Молится, а мне кажется, мама моя по мне плачет, тоже, наверное, бога об этом же просит…
Дружно, душа в душу жили мы: делить нам нечего, а жизнь жить — горе мыкать вдвоем легче. Обстирывала она меня, обихаживала как могла. Ох, умна сердцем русская женщина-матерь! Приметит, что я снулый да квелый хожу — дело обязательно найдет: то лучинку ей нащепи, то стайку поправь, то… будто я о семи глазах мужик. Правду сказать, ох! — как по-настоящему хотелось работать. Тело тоской исходит, руки по ночам ноют — работы просят, и так я во сне хорошо да ладом дело делаю: то фуганком пройдусь по лобовой доске, то на князевой слеге сижу — охлупень-конек топором мастачу… Что говорить! Безделье для души — ряска для речки: застоится вода — всю ею затянет.

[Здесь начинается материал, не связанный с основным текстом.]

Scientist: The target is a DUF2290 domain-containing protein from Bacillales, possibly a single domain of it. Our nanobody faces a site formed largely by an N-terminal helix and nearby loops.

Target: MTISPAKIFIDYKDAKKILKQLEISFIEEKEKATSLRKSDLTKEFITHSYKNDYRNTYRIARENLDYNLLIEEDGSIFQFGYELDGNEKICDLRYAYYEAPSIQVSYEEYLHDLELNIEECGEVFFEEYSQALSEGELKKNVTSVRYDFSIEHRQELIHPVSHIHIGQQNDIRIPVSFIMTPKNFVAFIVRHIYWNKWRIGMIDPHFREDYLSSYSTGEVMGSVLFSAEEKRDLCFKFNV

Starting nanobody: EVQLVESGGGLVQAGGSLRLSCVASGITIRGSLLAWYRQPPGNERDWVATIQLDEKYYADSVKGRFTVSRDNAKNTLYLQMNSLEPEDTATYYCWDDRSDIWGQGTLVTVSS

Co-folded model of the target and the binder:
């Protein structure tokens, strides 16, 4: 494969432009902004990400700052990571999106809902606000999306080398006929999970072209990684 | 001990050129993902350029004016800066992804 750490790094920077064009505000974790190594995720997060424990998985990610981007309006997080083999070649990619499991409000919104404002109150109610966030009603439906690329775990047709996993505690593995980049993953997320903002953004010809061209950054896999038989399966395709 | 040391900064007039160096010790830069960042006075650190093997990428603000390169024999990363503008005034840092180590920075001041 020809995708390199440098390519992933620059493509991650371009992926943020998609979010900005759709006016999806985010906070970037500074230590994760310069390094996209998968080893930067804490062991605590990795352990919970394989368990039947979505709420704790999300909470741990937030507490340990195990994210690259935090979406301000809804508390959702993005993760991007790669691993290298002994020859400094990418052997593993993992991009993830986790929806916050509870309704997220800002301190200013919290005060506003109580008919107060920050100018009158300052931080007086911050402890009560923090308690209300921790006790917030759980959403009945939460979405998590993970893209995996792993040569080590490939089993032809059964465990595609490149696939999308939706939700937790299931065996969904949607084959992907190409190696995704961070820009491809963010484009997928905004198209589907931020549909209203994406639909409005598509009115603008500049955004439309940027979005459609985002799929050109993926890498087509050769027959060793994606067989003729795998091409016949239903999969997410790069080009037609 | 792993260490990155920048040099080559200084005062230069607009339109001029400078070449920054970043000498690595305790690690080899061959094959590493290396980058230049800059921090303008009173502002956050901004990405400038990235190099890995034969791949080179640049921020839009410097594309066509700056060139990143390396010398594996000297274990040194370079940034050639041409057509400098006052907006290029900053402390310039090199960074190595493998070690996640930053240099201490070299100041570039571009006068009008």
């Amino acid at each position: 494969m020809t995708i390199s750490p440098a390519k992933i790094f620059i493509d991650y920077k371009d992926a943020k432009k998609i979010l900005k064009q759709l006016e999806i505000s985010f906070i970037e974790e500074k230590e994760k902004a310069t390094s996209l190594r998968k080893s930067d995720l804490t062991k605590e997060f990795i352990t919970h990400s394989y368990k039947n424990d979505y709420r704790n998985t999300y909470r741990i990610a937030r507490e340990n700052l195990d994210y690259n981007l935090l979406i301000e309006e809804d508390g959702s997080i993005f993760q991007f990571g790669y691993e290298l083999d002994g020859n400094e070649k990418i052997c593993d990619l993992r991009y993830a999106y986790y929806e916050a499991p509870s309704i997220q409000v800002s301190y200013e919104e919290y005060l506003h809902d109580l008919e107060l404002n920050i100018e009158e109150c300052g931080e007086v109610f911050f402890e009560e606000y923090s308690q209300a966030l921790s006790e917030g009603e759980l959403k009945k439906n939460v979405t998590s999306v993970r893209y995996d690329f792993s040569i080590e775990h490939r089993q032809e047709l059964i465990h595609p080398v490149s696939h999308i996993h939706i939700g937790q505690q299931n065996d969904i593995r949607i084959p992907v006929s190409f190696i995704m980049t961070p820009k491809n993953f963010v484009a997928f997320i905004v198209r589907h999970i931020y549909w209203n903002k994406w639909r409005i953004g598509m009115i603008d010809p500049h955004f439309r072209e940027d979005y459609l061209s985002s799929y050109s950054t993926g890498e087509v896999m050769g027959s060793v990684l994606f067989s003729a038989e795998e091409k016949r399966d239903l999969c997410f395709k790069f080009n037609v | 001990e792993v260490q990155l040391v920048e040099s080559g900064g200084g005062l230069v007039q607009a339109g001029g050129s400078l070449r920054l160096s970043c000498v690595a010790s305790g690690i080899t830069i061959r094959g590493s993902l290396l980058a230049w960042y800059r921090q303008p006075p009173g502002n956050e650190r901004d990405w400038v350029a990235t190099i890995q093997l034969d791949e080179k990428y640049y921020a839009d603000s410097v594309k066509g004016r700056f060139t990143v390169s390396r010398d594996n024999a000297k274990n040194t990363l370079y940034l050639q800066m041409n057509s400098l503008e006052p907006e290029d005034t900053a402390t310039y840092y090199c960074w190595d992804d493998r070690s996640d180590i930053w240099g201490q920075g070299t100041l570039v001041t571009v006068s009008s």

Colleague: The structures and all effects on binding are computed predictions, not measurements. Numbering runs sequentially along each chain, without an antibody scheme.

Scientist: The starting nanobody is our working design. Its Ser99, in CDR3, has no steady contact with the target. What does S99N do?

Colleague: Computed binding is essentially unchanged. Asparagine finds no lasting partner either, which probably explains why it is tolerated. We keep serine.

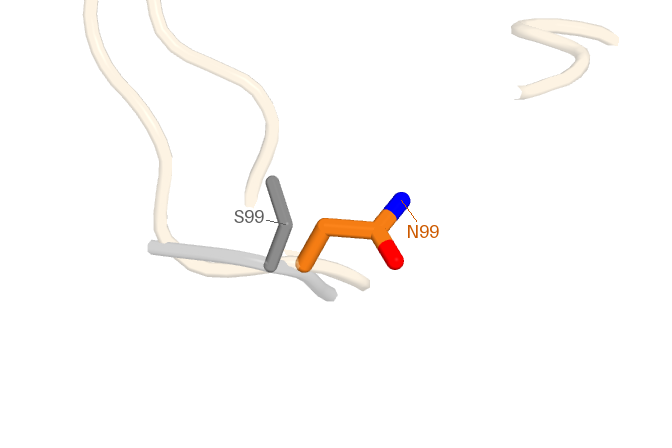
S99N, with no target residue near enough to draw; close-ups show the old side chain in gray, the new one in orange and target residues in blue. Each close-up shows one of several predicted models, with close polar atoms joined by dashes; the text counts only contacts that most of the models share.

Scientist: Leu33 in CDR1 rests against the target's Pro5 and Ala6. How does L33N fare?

Была, правда, забава одна — вечерком возьму аккордеон да на крылечко выйду, разведу меха, сам песенки в полголоса наговариваю. И откуда что берется?!
Очень Лукерья Антоновна наши вечерние посиделки любила. Часто просила вот эту песенку спеть:
Высоко в небе два сокола летят, Ой, да над землею зеленою. Высоко соколы летят, Ой, да над тучей черною… Ой, да над речкой светлою Старая матерь-береза стоит, Ой, да плачет она, не наплачется; Сыновей своих домой ждет…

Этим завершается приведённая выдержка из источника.